#### DATASET ####

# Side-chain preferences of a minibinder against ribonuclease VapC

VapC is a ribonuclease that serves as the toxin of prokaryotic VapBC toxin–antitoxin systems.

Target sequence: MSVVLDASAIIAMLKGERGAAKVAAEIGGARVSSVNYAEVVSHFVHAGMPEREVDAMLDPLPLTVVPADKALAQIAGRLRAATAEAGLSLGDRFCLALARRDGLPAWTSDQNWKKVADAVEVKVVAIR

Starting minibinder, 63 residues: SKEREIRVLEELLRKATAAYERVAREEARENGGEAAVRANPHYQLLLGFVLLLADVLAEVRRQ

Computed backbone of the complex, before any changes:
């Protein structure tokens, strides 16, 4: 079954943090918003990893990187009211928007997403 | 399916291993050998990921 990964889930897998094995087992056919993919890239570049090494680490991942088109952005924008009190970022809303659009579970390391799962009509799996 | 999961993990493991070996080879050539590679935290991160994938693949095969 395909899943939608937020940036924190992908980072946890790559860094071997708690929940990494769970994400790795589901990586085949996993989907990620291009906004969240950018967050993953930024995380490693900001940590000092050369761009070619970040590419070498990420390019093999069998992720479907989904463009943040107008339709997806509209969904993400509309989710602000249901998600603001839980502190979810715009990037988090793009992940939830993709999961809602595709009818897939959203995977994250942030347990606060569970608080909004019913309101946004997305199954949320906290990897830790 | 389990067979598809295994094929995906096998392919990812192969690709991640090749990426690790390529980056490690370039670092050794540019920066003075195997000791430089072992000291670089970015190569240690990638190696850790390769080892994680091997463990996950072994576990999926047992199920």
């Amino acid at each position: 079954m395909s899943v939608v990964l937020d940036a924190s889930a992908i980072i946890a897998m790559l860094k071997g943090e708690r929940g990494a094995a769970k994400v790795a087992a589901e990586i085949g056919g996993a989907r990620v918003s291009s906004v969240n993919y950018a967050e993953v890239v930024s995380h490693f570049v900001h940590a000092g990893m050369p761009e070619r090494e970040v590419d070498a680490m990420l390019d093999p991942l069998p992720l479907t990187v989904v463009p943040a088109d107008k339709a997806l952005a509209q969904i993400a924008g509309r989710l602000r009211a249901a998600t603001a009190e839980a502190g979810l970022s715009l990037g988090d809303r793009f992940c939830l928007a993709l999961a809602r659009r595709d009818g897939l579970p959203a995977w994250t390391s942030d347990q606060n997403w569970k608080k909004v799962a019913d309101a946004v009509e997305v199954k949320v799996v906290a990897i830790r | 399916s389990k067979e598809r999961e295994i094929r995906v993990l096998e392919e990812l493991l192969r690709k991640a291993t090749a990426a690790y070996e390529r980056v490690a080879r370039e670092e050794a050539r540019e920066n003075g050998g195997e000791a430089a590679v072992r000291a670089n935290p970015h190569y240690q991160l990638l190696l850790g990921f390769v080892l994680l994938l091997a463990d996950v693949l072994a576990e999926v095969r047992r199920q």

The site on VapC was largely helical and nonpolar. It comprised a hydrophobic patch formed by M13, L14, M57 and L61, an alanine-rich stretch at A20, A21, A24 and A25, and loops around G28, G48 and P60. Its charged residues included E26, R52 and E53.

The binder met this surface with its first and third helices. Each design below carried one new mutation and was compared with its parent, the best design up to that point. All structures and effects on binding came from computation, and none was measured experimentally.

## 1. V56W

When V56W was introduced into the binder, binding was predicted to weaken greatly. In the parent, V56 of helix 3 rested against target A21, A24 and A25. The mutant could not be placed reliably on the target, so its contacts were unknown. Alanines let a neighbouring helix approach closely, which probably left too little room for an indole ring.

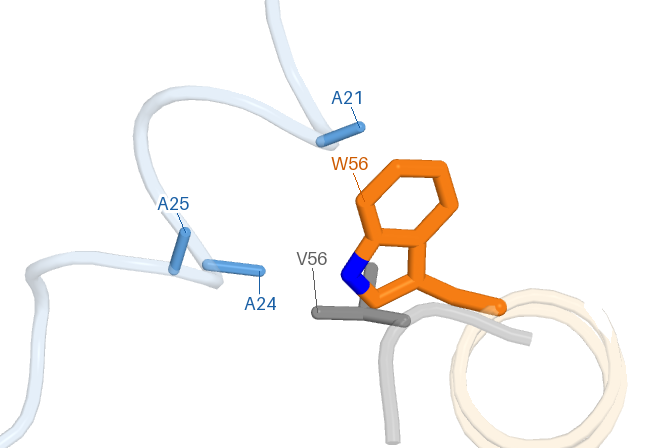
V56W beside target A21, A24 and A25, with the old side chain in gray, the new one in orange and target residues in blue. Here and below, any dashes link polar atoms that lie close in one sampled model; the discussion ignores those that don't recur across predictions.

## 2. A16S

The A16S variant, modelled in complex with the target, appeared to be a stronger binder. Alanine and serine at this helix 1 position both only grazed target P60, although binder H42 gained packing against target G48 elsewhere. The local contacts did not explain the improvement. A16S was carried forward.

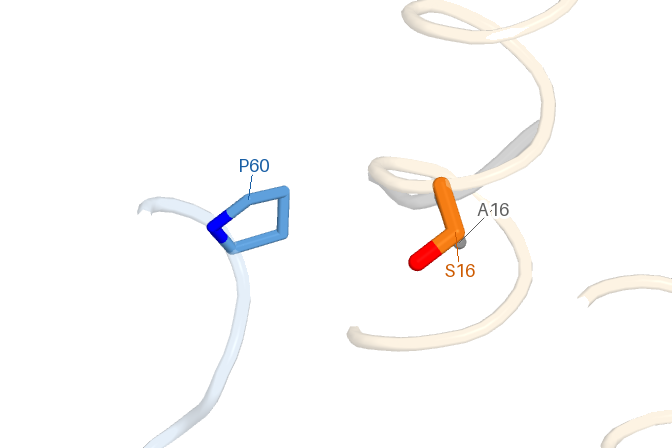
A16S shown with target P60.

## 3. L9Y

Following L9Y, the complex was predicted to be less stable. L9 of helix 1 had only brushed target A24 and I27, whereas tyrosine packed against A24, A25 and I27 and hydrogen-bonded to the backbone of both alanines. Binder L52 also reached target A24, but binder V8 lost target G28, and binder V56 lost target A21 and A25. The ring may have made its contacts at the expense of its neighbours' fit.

####

> [DIRECTIONS FOR THIS TASK]:
Everything from the first line of the material through the line containing "Computed backbone of" is to be printed exactly; lines after that are to be left out.

> [TASK SOLUTION]:
# Side-chain preferences of a minibinder against ribonuclease VapC

VapC is a ribonuclease that serves as the toxin of prokaryotic VapBC toxin–antitoxin systems.

Target sequence: MSVVLDASAIIAMLKGERGAAKVAAEIGGARVSSVNYAEVVSHFVHAGMPEREVDAMLDPLPLTVVPADKALAQIAGRLRAATAEAGLSLGDRFCLALARRDGLPAWTSDQNWKKVADAVEVKVVAIR

Starting minibinder, 63 residues: SKEREIRVLEELLRKATAAYERVAREEARENGGEAAVRANPHYQLLLGFVLLLADVLAEVRRQ

Computed backbone of the complex, before any changes:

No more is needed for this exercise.